Informationen nur aus verlässlichen Quellen beziehen
Laut dem Forschungsteam legen diese Ergebnisse nahe, dass es für die Gesundheitsbehörden wichtig ist, die Öffentlichkeit kontinuierlich zu informieren. Diejenigen, die über Risiken wie Zika oder Coronaviren besorgt oder beunruhigt sind, sollten Zugang zu verlässlichen Quellen haben, damit sie sich nicht mehr Zeit als nötig mit der Thematik auseinandersetzen müssen oder Opfer von Fehlinformationen werden, die die Angst unnötig schüren. (vb)
Autoren- und Quelleninformationen
Dieser Text entspricht den Vorgaben der ärztlichen Fachliteratur, medizinischen Leitlinien sowie aktuellen Studien und wurde von Medizinern und Medizinerinnen geprüft.
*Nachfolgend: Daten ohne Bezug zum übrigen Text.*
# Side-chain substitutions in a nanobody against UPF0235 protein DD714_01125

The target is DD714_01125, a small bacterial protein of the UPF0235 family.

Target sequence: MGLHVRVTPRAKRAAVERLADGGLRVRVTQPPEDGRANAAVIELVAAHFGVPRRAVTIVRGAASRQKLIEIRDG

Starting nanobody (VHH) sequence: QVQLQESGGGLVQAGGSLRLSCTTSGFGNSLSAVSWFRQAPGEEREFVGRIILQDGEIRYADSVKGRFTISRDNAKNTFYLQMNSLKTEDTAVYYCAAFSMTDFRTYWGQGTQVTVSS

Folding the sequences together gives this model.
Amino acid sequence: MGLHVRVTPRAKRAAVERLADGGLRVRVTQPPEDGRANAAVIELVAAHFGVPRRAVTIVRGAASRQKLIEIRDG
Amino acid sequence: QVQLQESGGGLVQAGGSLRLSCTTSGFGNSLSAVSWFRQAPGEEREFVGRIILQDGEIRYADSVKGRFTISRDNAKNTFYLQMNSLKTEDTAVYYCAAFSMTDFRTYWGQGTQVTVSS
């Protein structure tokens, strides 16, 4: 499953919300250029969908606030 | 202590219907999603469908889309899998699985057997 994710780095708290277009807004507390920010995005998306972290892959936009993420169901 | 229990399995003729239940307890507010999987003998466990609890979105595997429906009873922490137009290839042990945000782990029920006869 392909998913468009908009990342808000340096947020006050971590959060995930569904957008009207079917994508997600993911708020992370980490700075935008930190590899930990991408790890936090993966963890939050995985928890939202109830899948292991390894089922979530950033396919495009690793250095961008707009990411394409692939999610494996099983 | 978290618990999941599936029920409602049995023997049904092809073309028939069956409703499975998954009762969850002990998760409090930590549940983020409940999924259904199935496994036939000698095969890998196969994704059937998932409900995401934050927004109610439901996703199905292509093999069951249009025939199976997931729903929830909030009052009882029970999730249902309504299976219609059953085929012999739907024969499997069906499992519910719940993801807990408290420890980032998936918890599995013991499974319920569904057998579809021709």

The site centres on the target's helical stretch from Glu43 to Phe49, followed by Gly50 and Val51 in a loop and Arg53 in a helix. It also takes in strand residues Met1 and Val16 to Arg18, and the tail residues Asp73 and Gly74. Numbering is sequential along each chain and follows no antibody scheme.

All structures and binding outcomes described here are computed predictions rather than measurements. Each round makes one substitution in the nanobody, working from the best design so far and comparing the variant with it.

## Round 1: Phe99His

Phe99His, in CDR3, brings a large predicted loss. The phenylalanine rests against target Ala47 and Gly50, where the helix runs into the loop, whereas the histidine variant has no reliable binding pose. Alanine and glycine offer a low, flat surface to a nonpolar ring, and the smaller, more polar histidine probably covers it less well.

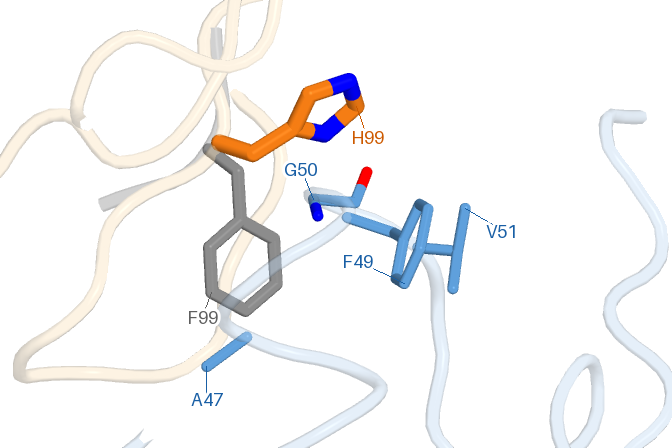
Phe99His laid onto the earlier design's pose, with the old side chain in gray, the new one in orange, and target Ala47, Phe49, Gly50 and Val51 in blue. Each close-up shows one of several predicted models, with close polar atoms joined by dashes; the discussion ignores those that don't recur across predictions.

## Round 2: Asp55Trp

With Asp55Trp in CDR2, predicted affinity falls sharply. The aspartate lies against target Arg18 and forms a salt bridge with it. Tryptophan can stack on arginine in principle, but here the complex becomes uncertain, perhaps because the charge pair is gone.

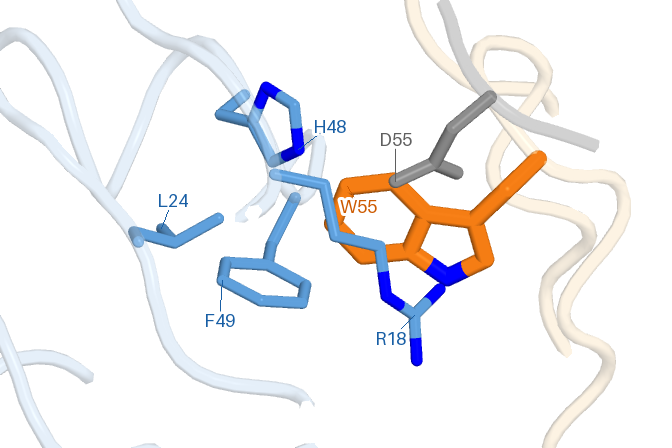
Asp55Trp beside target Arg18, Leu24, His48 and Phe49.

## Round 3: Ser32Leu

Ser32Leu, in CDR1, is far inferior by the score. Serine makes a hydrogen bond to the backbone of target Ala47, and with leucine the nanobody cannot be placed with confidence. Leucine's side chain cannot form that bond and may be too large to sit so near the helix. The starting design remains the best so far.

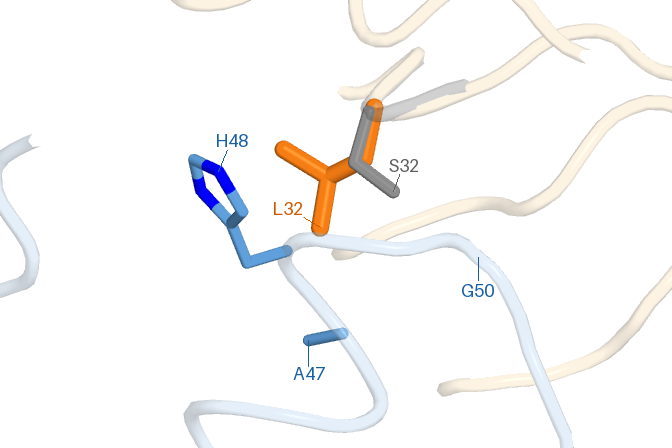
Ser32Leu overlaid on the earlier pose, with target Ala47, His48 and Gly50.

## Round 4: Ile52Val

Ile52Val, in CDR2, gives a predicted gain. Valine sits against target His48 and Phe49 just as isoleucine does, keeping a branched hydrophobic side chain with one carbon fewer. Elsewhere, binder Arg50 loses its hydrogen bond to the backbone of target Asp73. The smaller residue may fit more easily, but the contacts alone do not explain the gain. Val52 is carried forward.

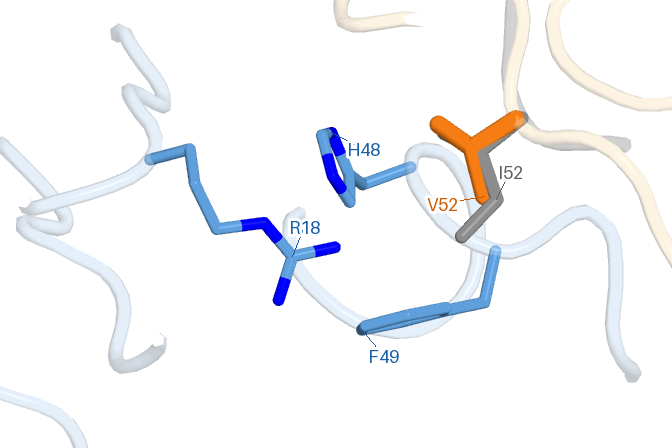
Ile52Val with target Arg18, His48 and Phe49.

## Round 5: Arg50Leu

- Ohio State University: Knowing more about a virus threat may not satisfy you (veröffentlicht: 10.03.2020), news.osu.edu
- Austin Y. Hubner, Shelly R. Hovick: Understanding Risk Information Seeking and Processing during an Infectious Disease Outbreak: The Case of Zika Virus; in: Risk Analysis, 2020, onlinelibrary.wiley.com
- WHO: Malaria (Abruf: 10.03.2020), who.int
- WHO: Tuberculosis (Abruf: 10.03.2020), who.int
- WHO: More than 140,000 die from measles as cases surge worldwide (Abruf: 10.03.2020), who.int
- Kristina E Rudd, Sarah Charlotte Johnson, Kareha M Agesa, et al.: Global, regional, and national sepsis incidence and mortality, 1990–2017: analysis for the Global Burden of Disease Study; in: The Lancet, 2020, thelancet.com
Wichtiger Hinweis:
Dieser Artikel enthält nur allgemeine Hinweise und darf nicht zur Selbstdiagnose oder -behandlung verwendet werden. Er kann einen Arztbesuch nicht ersetzen.